In my own case it is certainly true that I’ve managed to extricate myself from an awful situation and now find myself in a better state of mind than I have ever been, but it’s been notable that at every turn the structures of society have provided obstacles, hurdles and fences to this progress, and indeed that this improvement was in reality not down to some sheer willpower on my part as much as it was the people around me and coming to understand my position in relation to the other within the neural network. It is in this sense mistaken to argue that a politicization of mental distress is some kind of undermining of autonomy, taking it out of the equation entirely; indeed it is more accurate to argue that, in taking into account the outside world and our place within it we salvage the idea of autonomy from individualist theology, placing the emphasis, instead of on some mythical will-power, on our connection to and influence from the outside.

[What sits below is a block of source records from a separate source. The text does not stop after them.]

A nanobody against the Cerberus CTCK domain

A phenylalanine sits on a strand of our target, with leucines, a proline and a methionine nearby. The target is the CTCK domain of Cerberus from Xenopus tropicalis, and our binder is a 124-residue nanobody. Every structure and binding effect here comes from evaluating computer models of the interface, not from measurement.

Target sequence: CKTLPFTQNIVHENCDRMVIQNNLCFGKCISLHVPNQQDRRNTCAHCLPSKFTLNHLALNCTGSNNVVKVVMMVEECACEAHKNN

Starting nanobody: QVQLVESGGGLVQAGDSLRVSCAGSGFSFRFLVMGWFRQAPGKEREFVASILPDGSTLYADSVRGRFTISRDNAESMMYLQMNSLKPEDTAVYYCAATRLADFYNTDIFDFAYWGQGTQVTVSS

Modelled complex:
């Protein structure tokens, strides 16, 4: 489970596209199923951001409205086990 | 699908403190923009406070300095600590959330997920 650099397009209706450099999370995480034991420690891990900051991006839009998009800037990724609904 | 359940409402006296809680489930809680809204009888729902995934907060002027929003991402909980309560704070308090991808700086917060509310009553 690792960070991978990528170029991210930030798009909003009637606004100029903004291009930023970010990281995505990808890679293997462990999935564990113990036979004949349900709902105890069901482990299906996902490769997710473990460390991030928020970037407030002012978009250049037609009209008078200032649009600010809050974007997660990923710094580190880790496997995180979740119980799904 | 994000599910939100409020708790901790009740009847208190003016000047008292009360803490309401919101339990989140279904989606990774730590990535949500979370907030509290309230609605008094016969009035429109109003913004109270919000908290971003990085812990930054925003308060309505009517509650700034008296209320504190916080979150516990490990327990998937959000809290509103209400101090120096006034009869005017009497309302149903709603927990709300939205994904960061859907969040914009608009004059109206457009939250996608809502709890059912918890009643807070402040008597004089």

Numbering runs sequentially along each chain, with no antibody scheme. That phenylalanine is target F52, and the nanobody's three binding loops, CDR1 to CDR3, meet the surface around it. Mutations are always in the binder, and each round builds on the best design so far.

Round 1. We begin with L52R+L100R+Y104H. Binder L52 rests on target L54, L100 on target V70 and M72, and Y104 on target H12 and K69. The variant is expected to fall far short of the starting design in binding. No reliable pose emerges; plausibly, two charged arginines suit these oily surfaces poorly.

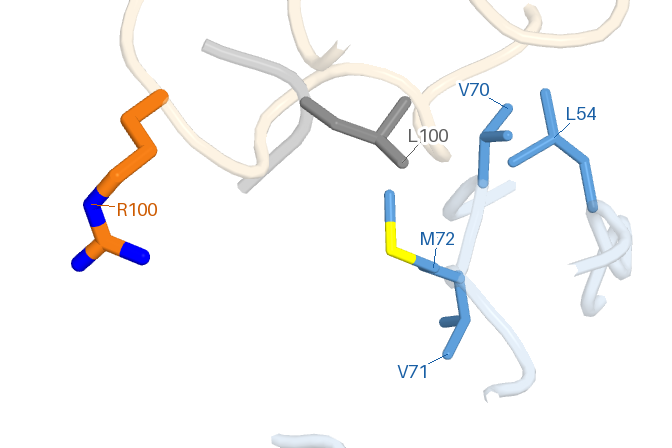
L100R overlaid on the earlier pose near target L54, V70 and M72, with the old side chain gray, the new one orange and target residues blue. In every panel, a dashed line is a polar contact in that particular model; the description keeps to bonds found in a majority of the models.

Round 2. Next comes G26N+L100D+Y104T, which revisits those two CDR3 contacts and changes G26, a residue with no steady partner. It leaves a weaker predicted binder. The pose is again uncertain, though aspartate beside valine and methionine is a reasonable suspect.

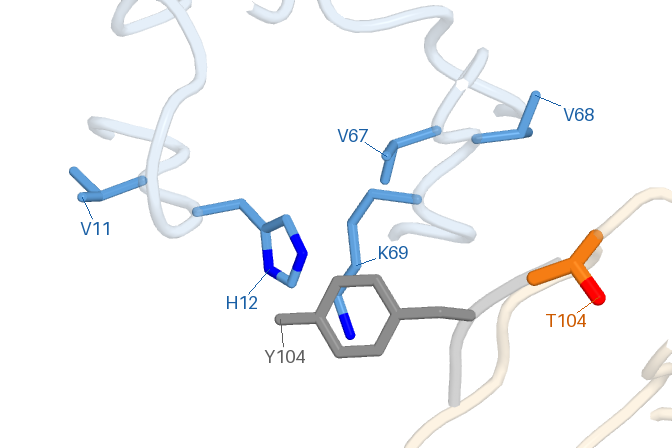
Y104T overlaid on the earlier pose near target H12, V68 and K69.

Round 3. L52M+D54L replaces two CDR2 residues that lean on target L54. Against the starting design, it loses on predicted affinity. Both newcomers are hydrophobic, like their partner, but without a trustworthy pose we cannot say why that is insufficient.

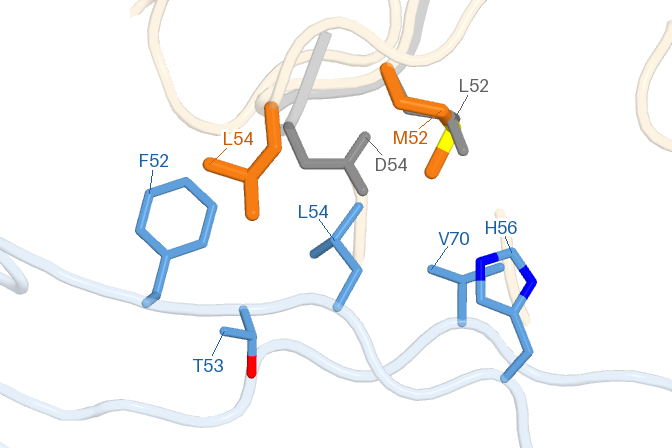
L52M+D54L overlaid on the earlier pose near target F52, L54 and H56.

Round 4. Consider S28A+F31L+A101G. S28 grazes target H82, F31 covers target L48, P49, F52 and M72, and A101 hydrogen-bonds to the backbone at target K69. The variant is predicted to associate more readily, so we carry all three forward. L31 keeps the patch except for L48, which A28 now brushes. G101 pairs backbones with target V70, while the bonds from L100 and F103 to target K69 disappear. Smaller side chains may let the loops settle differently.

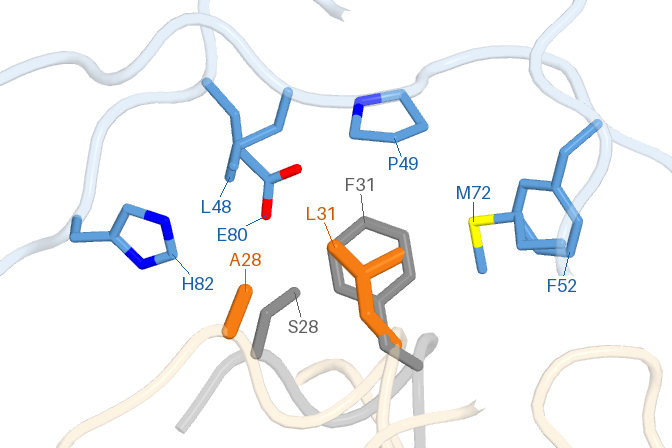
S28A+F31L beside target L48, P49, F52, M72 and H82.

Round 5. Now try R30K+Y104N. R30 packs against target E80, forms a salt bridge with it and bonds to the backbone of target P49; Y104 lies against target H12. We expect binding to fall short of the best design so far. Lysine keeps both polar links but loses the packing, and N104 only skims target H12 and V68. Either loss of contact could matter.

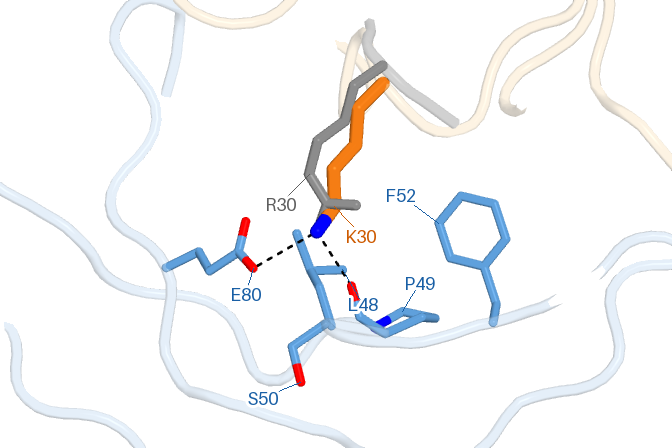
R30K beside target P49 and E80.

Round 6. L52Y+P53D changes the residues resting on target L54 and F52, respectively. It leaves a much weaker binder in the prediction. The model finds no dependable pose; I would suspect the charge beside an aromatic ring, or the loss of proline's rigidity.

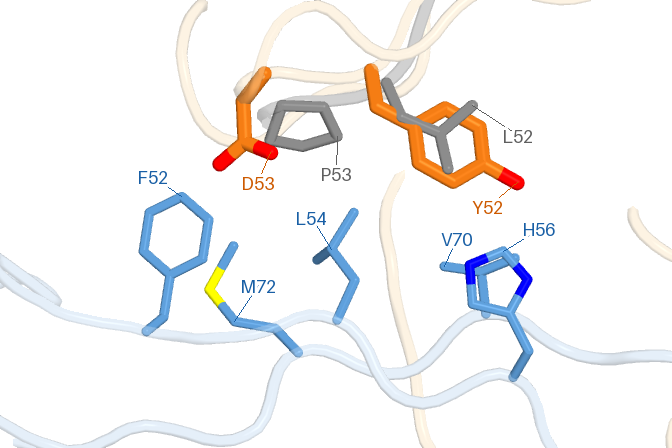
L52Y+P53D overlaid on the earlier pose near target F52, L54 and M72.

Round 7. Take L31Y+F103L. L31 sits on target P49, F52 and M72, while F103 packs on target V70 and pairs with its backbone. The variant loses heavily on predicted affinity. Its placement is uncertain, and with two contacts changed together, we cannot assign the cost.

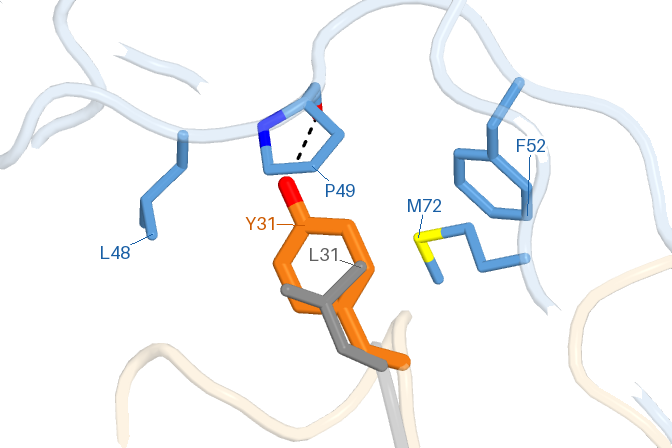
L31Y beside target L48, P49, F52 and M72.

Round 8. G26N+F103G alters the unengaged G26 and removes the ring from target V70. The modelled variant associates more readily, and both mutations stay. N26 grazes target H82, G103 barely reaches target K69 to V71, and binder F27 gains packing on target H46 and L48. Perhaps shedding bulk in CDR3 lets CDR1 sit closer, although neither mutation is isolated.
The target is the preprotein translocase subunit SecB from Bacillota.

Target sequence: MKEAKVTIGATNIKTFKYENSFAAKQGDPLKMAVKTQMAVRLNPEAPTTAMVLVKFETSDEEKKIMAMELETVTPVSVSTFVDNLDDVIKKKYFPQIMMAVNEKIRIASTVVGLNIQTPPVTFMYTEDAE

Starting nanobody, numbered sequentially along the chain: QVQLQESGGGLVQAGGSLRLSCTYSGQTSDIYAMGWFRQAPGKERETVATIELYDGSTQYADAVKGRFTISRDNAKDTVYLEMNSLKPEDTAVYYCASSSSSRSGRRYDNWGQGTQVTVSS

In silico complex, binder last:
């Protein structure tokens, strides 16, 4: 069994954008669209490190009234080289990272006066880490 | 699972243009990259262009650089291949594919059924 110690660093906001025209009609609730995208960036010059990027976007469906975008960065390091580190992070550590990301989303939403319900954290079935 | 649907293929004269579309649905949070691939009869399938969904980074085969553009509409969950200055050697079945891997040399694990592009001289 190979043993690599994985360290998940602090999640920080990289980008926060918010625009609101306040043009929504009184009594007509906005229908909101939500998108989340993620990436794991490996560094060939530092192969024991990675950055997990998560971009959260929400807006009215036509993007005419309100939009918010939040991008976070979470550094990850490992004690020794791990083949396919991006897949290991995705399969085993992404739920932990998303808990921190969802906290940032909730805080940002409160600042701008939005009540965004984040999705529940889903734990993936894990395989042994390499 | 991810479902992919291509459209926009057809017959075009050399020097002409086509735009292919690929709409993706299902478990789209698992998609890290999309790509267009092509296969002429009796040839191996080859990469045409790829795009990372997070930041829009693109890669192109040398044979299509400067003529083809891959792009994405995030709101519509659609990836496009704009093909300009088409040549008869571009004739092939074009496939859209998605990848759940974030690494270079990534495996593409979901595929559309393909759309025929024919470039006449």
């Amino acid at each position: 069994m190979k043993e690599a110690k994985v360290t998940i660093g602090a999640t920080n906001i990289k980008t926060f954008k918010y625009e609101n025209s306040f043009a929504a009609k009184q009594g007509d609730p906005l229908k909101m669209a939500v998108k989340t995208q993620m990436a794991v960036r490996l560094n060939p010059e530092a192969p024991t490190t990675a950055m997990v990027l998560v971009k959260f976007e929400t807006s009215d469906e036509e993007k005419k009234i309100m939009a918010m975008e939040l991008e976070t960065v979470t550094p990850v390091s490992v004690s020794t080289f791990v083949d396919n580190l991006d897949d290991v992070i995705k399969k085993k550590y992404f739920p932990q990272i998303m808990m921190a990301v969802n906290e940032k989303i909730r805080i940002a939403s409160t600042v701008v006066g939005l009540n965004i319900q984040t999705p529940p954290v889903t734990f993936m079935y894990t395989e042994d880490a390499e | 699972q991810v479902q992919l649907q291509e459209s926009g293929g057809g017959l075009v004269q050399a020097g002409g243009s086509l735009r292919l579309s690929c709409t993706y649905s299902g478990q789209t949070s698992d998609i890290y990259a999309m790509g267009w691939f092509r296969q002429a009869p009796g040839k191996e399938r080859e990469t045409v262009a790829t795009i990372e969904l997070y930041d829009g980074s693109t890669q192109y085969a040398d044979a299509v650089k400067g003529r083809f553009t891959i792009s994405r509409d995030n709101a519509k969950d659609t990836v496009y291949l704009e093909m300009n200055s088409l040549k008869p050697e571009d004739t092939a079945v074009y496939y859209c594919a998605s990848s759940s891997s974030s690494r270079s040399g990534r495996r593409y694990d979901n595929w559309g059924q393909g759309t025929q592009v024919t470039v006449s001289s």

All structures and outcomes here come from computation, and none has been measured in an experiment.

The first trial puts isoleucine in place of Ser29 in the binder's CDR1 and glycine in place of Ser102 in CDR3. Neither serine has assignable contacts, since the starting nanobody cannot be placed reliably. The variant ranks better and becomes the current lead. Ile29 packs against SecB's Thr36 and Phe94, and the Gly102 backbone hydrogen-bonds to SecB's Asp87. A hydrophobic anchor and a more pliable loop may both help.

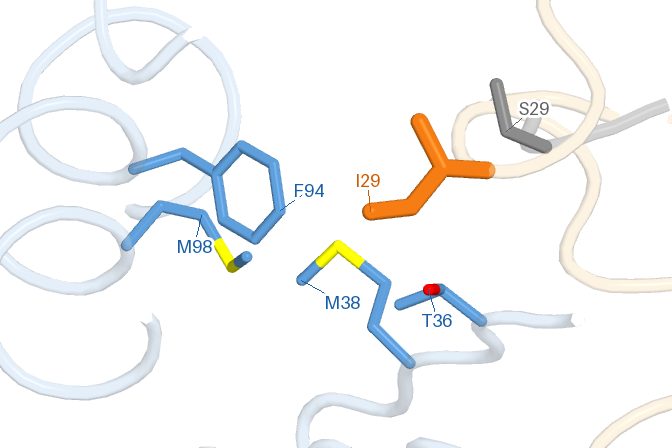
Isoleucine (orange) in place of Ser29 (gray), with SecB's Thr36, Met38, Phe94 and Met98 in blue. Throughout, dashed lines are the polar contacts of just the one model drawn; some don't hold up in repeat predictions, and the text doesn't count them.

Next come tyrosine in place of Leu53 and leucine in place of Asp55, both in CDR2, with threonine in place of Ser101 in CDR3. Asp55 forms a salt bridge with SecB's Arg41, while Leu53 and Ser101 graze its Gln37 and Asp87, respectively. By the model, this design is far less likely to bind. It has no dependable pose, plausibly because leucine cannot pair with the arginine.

It is worth mentioning now, as we stand on particularly shaky ground, as the flaring up of a new fascism and the hope of a new socialism pull in opposing directions, that our mental distress, our inner commentary, our social voice is not some magical wellspring that emerges from the subconscious, and that just as the earth beneath our feet cracks and shudders, so does our state of mind. It is not through what Smail terms “magical voluntarism” the faith that, through some magical force of will, through “positive thinking” or personal strength, through a number of incantations found in self-help texts, that we will build a future that works, and find our way out of the labyrinthine horrors of our psychological impasses, but through the building of a new sociability, a collective subject to invert the theological reliance upon the transcendental individual.

All this aside, I’m excited to be back to blogging. Writing here really is quite valuable and whenever I cease to do so regularly I admit I fall mildly into a vague despondency. While blogging networks now are somewhat buried and difficult to excavate in certain regards, being present within a wider conversation at all, and creating/adding to an ever-shifting entity is something I’m immensely thankful to have at my disposal; again it’s not through some magical willpower that I have dragged myself out of the murk, but through connecting to something larger, becoming part of a purpose. While blogging isn’t the be all end all, and I would dearly love to set in motion some projects that I’ve had kicking around my brain for some time now, it provides me with a much needed outlet and a sense that what I’m writing will actually reach someone. After what feels like much too great of an absence, I look forward to sinking my teeth into some upcoming posts, especially given the most interesting and changeable political landscape we’ve seen in decades playing out as I speak. More on that later.